London weist Moskau die Schuld für Cyber-Angriff "NotPetya" zu

Die USA haben Russland für die Cyber-Attacke "NotPetya" verantwortlich gemacht und Moskau "internationale Konsequenzen" angedroht. Zuvor hatte bereits Großbritannien der russischen Regierung vorgeworfen, hinter "NotPetya" gesteckt zu haben

Großbritannien hat der russischen Regierung vorgeworfen, hinter der Cyber-Attacke "NotPetya" vom Juni 2017 gesteckt zu haben. "Die britische Regierung ist davon überzeugt, dass die russische Regierung und insbesondere das russische Militär für die zerstörerische Cyber-Attacke NotPetya im Juni 2017 verantwortlich waren", erklärte der britische Außenstaatssekretär Tariq Ahmad am Donnerstag in London.

Die Schadsoftware "NotPetya" hatte damals weltweit tausende Computer befallen. Die Attacke begann am 27. Juni in der Ukraine und Russland und breitete sich von dort weiter aus. Betroffen waren vor allem international agierende Unternehmen sowie wichtige Infrastruktur. So traf der Angriff unter anderem die Strahlenmessung an der Ruine des ukrainischen Atomkraftwerks Tschernobyl sowie die Häfen in Mumbai und Amsterdam.

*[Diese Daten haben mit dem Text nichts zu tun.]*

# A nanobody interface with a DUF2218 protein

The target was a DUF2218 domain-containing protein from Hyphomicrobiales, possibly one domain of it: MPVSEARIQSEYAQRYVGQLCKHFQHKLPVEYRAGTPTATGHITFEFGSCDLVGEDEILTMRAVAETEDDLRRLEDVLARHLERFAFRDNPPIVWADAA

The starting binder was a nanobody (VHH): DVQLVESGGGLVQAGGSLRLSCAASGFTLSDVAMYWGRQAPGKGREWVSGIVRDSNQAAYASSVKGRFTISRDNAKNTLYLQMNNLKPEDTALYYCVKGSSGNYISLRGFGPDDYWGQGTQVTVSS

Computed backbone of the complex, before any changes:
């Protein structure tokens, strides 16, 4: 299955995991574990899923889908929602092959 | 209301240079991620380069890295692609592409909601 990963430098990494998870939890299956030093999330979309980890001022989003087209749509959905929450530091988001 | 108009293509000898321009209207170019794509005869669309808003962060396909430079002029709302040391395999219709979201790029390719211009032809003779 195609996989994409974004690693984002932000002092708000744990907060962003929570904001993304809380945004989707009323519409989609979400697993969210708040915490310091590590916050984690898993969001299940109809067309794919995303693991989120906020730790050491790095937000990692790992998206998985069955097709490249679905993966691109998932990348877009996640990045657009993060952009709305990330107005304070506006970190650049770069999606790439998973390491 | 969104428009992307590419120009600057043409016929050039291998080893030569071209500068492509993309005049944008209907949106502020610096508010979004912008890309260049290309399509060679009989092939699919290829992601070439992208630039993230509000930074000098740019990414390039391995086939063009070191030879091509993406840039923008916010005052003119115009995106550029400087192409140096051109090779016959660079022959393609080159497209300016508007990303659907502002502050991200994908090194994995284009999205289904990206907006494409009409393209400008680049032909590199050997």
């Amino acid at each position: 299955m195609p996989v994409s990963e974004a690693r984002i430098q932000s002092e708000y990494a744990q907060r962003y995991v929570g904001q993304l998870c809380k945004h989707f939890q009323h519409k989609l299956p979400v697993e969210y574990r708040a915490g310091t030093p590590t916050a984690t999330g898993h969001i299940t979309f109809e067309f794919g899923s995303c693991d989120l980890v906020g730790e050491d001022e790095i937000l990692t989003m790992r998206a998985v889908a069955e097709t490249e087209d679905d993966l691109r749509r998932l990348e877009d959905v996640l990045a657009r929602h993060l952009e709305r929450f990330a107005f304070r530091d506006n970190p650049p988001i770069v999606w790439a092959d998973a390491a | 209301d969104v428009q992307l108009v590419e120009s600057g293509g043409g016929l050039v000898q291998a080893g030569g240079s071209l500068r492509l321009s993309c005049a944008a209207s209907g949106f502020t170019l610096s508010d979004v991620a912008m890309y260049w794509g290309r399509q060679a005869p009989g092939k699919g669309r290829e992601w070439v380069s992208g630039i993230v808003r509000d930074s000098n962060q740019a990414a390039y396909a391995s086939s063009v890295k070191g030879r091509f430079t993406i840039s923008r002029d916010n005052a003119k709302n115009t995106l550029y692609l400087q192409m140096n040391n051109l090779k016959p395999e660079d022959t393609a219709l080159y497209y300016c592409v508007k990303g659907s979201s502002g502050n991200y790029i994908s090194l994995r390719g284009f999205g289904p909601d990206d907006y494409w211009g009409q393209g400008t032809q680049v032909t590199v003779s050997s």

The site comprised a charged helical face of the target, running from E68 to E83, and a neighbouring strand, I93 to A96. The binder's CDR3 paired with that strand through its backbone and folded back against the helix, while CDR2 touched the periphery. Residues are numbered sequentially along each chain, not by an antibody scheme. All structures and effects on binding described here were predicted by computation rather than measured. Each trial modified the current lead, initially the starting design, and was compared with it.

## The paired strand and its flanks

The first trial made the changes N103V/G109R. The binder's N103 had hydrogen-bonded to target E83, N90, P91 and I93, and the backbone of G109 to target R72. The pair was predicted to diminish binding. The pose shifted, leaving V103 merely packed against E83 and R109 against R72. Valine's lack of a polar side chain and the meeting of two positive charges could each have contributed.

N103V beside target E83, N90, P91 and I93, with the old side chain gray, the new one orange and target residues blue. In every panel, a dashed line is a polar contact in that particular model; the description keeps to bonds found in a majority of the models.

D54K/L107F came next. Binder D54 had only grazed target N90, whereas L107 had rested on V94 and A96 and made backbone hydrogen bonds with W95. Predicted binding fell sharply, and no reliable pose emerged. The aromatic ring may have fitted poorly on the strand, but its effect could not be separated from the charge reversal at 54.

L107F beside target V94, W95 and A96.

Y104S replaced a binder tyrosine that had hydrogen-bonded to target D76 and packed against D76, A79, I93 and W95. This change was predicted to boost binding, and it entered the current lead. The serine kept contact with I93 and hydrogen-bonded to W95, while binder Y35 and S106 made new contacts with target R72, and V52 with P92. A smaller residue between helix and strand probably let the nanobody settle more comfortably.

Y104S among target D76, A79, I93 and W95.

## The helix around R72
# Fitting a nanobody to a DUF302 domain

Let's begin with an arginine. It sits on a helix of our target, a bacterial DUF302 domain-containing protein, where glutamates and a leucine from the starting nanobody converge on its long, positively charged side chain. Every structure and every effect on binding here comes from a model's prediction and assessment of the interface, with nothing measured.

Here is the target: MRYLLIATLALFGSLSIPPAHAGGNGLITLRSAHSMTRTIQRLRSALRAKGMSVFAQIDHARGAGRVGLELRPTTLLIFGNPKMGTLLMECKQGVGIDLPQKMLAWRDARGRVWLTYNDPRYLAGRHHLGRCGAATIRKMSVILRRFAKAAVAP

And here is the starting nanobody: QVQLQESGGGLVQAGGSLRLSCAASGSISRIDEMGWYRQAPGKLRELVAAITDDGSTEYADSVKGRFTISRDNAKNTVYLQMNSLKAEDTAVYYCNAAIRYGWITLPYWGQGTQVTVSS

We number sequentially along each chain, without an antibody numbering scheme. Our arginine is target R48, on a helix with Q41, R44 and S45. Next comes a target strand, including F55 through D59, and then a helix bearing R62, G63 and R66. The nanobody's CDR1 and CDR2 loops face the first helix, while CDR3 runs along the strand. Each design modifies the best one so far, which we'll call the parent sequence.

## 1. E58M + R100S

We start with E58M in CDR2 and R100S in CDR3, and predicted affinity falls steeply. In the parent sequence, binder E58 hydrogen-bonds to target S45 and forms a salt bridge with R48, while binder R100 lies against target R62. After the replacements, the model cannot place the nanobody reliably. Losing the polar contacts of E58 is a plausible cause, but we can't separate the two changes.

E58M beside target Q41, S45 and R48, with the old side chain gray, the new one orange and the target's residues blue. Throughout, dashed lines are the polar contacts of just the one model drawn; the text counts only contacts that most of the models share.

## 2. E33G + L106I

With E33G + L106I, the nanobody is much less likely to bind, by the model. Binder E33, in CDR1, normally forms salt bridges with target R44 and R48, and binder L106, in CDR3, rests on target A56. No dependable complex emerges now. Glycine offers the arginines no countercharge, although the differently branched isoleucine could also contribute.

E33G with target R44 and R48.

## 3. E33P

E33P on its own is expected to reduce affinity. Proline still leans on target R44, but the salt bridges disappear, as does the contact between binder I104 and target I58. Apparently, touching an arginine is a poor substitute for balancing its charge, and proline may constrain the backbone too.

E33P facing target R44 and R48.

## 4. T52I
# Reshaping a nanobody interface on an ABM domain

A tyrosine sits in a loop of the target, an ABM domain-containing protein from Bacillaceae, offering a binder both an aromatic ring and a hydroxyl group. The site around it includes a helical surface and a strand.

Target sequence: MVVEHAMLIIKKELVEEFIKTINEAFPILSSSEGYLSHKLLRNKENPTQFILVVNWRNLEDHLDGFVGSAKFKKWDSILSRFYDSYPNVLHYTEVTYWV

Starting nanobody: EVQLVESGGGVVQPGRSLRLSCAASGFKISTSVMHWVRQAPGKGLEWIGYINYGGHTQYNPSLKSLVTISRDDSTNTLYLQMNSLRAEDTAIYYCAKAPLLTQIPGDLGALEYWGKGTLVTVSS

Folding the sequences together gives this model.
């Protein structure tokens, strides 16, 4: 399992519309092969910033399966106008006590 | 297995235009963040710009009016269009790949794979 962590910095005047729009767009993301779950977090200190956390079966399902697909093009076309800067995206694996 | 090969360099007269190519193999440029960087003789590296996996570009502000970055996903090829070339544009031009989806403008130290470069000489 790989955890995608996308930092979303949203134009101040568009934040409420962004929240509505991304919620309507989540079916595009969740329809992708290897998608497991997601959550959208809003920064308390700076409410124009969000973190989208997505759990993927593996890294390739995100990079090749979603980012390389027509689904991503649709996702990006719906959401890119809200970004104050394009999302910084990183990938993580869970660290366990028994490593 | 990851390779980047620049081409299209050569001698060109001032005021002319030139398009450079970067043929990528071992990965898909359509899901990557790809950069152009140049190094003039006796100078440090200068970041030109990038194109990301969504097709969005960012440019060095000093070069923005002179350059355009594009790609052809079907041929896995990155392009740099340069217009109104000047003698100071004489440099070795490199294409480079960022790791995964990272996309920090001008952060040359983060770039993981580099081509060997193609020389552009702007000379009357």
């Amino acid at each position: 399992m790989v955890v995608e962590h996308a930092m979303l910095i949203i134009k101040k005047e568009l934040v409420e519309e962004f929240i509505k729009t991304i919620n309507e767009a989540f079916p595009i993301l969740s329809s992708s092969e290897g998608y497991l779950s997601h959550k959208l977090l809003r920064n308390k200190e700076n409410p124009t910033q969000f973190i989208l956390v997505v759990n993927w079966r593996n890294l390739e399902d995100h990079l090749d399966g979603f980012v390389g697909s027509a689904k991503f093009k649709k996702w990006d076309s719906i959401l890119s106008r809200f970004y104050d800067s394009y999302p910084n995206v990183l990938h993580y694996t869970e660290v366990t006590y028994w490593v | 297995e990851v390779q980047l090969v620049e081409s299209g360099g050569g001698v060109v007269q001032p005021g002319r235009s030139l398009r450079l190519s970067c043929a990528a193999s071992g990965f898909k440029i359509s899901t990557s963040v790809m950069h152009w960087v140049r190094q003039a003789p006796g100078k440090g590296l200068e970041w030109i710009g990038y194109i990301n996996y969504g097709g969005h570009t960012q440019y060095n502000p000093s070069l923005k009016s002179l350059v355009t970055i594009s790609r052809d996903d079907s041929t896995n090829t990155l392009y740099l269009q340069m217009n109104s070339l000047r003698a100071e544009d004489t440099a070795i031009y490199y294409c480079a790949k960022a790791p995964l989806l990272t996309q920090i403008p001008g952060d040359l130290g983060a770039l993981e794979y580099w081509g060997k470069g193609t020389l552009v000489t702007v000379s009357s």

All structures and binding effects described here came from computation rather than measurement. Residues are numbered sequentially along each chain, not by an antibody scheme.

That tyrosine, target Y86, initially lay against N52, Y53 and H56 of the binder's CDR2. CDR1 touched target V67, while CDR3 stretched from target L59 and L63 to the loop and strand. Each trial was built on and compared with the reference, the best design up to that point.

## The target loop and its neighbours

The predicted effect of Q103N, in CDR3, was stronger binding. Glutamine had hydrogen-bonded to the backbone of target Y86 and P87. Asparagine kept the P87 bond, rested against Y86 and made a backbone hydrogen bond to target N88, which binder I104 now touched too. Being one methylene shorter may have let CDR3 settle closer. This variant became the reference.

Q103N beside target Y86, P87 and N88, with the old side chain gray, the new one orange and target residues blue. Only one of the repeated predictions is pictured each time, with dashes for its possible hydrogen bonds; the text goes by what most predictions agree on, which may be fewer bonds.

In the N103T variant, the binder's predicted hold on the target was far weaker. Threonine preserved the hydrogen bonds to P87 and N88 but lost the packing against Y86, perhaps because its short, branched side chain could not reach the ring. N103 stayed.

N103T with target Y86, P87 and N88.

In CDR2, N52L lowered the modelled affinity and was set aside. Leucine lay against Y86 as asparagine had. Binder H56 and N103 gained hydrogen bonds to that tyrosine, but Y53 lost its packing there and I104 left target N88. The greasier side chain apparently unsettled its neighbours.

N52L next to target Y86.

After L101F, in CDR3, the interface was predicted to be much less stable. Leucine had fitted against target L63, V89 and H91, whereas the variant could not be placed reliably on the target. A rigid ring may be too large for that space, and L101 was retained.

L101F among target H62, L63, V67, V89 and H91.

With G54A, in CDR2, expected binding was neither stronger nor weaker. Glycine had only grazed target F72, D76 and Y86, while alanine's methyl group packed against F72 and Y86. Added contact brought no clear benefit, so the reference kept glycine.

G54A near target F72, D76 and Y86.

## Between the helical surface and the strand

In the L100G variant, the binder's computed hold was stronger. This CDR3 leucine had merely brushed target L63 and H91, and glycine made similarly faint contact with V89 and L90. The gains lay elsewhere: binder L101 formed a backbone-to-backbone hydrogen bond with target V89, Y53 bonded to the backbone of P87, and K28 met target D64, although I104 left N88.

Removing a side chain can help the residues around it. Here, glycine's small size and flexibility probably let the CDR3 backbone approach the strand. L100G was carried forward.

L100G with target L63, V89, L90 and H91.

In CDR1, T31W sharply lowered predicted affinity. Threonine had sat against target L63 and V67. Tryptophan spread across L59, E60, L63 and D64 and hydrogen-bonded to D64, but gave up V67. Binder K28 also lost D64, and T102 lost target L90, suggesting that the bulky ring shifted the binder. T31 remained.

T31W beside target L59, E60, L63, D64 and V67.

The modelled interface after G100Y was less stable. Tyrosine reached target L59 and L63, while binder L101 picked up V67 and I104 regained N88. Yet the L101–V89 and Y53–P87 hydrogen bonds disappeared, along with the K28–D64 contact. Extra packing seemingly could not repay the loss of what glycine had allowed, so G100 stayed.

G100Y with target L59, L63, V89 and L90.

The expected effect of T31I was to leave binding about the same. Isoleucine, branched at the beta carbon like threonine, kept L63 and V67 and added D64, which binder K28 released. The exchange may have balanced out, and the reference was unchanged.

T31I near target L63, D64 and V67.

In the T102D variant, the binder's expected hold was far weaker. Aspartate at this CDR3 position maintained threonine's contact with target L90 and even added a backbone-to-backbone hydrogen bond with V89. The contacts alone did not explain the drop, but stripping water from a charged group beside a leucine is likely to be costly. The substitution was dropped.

Aus Moskau kam am Donnerstag umgehend ein Dementi. "Wir weisen solche Anschuldigungen kategorisch zurück", sagte Kremlsprecher Dmitri Peskow. Es handele sich bei den Anschuldigungen um die Fortsetzung einer "russenfeindlichen Kampagne". Die Vorwürfe aus London seien "unbegründet und gegenstandslos".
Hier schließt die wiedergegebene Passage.